● **Requirement**
Which lines of the records contain the word "near"? Copy each one.

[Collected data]
+++

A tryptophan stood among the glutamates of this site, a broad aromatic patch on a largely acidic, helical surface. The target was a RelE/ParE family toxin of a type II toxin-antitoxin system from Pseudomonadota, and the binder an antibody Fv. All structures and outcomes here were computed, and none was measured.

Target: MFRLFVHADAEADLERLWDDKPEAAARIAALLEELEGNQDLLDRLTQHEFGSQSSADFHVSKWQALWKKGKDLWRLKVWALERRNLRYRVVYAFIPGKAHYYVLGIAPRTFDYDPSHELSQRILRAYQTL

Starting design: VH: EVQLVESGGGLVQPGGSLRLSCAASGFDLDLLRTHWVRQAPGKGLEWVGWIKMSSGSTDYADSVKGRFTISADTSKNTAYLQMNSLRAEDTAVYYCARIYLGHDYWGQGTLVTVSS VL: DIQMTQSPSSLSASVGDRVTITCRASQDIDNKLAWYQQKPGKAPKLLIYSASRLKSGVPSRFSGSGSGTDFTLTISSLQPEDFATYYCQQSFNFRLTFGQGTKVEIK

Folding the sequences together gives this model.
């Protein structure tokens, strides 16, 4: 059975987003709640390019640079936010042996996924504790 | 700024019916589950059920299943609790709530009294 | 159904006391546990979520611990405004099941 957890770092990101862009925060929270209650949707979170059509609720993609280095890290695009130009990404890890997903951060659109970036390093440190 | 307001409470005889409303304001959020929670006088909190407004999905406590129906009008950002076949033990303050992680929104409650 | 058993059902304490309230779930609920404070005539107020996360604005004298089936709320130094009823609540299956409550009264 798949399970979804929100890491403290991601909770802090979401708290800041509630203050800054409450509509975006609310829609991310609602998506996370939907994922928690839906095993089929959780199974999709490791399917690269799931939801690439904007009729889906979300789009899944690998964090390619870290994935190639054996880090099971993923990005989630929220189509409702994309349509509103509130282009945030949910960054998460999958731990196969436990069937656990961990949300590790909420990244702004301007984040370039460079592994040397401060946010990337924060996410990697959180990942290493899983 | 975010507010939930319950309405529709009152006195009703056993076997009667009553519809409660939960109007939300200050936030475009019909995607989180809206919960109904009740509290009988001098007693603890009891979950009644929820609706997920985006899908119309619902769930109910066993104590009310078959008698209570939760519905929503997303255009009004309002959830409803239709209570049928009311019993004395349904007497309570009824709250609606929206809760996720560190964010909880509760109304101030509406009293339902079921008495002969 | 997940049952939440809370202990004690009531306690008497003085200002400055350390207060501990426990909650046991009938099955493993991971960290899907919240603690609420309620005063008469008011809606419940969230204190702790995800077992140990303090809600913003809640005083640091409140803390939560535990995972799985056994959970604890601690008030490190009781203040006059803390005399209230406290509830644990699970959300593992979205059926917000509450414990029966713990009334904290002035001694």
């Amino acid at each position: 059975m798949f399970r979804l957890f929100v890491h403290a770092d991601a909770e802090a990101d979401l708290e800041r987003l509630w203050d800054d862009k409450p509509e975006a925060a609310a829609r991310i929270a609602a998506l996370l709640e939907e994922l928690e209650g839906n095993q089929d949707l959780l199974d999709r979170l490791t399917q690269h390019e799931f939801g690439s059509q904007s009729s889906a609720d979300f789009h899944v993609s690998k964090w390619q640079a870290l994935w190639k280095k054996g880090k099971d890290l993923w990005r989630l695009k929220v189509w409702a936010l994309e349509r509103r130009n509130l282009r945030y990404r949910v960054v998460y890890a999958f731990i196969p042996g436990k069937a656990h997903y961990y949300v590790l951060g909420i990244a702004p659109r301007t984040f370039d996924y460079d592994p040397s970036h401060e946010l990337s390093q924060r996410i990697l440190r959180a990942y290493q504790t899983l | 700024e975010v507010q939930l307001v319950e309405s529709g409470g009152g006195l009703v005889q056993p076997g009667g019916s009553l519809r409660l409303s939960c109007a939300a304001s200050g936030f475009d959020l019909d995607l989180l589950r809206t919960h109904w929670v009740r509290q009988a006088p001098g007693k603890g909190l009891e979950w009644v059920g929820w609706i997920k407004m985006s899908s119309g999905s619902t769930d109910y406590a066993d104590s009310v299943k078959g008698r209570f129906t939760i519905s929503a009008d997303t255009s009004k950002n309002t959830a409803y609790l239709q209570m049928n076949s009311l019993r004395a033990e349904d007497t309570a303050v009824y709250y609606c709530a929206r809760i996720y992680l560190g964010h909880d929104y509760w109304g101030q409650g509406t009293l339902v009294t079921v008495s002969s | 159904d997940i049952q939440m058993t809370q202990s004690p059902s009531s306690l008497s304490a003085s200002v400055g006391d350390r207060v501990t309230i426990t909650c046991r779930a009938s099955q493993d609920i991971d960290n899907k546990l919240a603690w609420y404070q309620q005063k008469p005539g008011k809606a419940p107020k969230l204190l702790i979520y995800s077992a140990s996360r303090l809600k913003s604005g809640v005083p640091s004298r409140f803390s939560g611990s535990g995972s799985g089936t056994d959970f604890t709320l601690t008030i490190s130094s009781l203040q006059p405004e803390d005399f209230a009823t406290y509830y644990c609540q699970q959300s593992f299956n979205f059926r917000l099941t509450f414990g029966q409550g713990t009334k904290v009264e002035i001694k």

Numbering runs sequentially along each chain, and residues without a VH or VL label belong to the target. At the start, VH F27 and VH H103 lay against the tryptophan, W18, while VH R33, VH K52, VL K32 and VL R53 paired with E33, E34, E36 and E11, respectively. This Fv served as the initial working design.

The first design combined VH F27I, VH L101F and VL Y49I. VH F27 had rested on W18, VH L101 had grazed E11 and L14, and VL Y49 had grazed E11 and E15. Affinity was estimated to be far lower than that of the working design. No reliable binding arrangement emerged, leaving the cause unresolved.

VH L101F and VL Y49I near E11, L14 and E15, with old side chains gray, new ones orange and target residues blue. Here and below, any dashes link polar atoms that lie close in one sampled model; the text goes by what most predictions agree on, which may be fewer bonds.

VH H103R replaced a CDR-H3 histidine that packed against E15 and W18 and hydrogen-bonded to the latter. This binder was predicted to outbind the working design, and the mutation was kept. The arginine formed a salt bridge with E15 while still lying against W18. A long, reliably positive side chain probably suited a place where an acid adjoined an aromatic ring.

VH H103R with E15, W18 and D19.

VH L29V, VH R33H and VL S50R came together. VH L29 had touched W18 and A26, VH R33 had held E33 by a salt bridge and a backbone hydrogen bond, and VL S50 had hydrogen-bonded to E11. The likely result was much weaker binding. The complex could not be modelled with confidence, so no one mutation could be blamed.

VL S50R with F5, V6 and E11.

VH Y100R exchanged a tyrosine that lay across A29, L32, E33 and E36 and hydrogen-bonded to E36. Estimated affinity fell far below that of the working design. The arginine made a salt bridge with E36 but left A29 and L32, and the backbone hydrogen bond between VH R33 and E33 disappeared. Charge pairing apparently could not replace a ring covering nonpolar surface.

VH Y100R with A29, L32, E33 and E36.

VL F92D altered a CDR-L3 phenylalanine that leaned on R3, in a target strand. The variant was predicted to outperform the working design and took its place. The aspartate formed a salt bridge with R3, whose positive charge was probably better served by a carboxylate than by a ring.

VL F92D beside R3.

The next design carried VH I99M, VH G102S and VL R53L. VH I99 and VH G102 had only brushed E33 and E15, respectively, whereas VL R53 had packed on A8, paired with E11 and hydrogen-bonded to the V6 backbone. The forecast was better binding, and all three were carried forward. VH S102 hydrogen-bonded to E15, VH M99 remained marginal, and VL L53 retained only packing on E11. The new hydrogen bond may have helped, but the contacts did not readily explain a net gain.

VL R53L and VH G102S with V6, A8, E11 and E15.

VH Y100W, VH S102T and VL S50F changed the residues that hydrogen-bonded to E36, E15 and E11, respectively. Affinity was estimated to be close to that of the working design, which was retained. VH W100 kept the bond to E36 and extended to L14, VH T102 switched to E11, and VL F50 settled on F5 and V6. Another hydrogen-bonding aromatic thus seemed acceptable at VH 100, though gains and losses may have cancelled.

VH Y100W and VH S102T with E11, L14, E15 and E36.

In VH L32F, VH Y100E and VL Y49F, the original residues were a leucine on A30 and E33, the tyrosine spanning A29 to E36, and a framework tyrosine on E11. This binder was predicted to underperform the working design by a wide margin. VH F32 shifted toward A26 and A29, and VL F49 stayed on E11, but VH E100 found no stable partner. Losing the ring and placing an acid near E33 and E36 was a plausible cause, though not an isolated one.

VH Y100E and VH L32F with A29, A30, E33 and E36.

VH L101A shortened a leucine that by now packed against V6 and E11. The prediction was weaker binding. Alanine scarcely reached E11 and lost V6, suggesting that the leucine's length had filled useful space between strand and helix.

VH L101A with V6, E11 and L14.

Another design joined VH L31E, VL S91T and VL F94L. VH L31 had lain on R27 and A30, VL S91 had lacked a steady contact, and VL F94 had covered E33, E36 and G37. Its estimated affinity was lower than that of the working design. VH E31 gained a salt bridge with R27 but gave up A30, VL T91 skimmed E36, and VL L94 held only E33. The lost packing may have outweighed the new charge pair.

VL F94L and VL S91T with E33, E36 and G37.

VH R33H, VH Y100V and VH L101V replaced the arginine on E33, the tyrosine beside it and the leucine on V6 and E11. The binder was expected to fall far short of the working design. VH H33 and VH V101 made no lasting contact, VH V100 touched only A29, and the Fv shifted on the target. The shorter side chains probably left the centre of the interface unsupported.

+++

● **Problem solution**
VH L101F and VL Y49I near E11, L14 and E15, with old side chains gray, new ones orange and target residues blue. Here and below, any dashes link polar atoms that lie close in one sampled model; the text goes by what most predictions agree on, which may be fewer bonds.
In VH L32F, VH Y100E and VL Y49F, the original residues were a leucine on A30 and E33, the tyrosine spanning A29 to E36, and a framework tyrosine on E11. This binder was predicted to underperform the working design by a wide margin. VH F32 shifted toward A26 and A29, and VL F49 stayed on E11, but VH E100 found no stable partner. Losing the ring and placing an acid near E33 and E36 was a plausible cause, though not an isolated one.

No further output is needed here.